» Prompt
Provide nothing except how many lines of the data contain the word "MRHFTSNQVDTFLNAFGEPITYGESTFRAILDVRPVVIEGTEGLIEDEETFLSSKSIDISGLNLSIGSQLIVRGTDYTVYRIYNDLSGVIEIYIRVTIAGLIP".

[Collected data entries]
/---
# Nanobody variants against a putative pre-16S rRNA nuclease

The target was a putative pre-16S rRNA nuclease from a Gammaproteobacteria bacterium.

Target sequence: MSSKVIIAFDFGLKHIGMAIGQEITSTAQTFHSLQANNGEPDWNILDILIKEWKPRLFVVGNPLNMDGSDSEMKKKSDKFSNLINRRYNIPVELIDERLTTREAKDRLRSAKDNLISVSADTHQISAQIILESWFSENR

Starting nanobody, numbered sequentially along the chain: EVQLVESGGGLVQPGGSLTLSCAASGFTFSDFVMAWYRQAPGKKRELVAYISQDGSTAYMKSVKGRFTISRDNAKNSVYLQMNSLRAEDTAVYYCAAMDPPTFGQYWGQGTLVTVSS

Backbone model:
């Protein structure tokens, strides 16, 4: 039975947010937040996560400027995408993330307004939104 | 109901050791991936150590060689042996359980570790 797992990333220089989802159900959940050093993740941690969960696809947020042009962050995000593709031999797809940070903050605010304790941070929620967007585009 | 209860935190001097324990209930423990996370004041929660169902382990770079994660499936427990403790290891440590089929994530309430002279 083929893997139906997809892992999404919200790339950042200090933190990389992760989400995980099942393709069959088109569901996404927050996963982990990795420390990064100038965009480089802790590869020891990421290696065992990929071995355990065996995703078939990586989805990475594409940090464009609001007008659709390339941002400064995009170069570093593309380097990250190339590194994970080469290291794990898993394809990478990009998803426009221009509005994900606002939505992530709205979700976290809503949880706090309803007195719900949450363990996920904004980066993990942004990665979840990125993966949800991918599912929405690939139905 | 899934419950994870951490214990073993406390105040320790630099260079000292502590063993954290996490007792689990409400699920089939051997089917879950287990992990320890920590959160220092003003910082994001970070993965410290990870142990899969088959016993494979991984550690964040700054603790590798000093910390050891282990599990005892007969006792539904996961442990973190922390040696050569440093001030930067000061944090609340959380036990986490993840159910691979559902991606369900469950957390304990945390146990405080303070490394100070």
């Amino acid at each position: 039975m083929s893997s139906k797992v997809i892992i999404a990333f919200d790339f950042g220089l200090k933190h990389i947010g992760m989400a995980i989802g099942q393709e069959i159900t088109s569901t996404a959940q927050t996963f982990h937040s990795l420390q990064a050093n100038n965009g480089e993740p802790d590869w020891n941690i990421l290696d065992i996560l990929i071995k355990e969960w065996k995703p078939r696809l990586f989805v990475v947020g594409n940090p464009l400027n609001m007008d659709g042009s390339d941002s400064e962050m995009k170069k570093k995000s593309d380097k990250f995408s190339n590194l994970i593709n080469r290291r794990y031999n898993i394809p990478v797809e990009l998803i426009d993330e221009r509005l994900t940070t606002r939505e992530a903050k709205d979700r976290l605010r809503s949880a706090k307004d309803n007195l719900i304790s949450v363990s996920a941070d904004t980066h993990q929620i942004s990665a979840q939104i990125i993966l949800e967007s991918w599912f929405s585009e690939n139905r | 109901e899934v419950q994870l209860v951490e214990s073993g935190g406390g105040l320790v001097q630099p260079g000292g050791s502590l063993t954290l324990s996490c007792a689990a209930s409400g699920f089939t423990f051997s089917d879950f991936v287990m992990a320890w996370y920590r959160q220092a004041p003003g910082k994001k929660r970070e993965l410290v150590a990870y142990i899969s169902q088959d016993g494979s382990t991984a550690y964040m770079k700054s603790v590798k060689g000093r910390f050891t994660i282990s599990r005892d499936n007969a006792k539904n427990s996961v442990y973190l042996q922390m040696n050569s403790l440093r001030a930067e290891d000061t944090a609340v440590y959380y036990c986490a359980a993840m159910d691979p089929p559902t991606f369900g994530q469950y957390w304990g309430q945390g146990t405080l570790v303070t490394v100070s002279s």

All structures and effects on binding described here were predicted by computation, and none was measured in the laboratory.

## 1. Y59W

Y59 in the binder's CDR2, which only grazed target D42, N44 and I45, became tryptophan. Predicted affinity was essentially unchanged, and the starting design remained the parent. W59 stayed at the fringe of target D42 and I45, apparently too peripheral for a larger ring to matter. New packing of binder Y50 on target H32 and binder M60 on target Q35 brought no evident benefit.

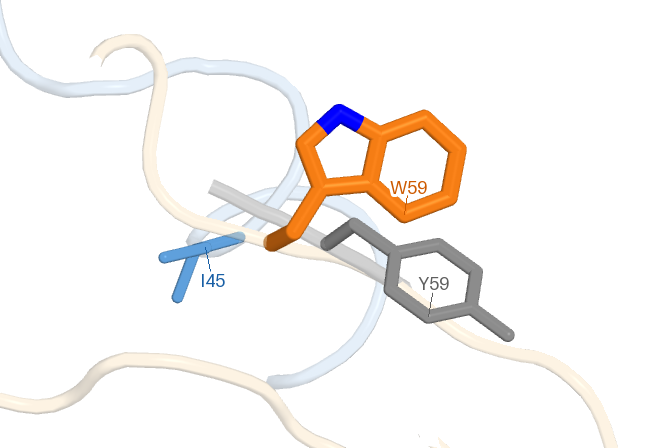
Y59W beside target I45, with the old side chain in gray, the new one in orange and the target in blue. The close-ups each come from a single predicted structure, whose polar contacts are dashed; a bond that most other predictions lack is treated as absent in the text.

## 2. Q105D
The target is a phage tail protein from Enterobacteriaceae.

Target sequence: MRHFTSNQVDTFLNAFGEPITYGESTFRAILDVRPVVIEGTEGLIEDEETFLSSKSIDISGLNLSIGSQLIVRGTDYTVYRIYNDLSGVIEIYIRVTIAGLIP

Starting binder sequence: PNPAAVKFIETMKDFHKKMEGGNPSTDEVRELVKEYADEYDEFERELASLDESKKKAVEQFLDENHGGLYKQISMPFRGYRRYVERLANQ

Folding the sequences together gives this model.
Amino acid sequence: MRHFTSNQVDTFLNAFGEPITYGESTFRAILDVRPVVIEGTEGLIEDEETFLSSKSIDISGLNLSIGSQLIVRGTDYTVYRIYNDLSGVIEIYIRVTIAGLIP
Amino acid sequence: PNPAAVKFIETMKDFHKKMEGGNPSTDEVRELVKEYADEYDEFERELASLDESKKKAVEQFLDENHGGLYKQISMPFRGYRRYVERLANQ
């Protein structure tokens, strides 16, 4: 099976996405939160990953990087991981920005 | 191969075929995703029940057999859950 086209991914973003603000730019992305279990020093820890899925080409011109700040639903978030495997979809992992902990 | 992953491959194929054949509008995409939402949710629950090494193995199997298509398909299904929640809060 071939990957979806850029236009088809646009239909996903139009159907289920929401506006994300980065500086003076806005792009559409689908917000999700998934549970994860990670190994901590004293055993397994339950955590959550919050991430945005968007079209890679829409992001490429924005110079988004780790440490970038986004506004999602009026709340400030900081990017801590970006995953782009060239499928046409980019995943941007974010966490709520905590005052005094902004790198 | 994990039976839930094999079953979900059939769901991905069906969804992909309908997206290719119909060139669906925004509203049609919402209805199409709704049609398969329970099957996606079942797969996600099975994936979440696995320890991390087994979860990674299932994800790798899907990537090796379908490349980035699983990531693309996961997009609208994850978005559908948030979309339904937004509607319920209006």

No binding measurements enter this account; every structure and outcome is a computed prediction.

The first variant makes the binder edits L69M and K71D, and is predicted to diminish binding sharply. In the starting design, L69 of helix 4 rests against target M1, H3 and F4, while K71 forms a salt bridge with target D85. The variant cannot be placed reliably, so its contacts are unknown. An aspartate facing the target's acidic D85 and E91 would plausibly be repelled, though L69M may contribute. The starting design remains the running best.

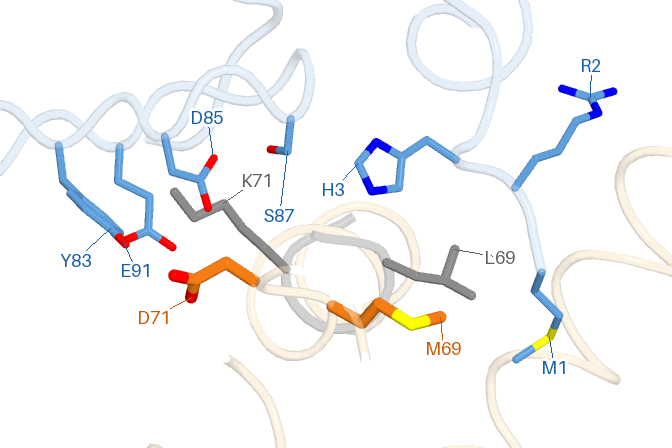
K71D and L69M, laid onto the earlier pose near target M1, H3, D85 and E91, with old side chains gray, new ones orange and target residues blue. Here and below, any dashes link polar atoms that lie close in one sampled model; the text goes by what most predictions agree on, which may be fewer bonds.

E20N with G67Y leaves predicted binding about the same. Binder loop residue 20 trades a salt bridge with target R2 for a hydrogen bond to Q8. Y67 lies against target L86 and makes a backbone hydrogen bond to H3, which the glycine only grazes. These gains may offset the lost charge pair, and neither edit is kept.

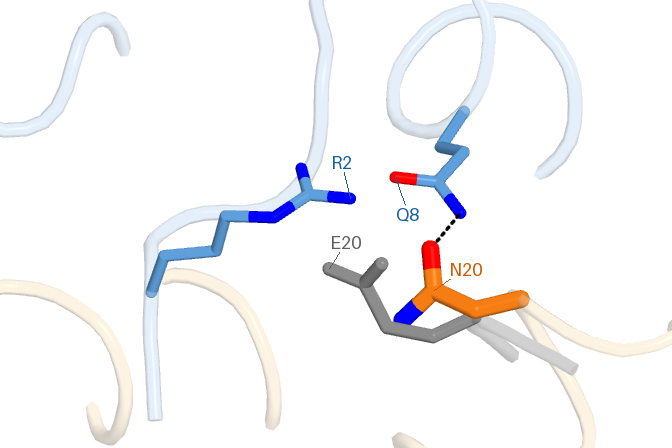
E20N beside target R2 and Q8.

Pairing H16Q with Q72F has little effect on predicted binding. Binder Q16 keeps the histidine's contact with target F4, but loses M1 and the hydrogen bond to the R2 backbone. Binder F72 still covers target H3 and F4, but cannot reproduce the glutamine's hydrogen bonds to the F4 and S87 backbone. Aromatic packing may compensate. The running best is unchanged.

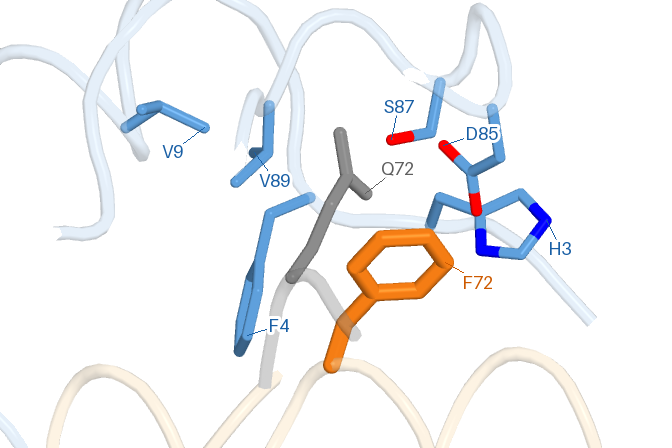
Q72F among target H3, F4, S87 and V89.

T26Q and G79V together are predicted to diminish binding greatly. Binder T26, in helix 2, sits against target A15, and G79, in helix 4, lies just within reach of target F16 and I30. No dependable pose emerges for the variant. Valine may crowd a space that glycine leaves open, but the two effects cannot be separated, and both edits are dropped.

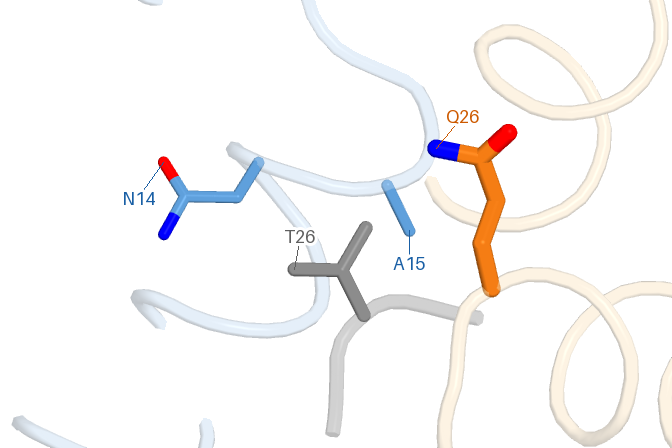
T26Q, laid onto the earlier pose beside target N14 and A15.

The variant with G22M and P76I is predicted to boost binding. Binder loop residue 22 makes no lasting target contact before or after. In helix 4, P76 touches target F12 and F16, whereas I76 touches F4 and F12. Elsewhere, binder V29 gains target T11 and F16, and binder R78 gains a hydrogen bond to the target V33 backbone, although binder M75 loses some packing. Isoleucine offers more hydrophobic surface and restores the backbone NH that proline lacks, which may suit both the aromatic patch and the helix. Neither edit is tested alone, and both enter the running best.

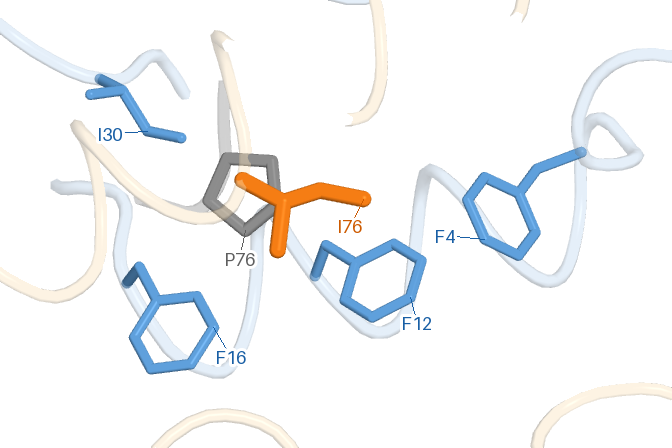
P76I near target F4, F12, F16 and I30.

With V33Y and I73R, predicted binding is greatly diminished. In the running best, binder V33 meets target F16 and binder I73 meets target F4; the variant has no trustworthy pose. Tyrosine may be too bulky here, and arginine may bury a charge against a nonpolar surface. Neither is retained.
\---
» Response
2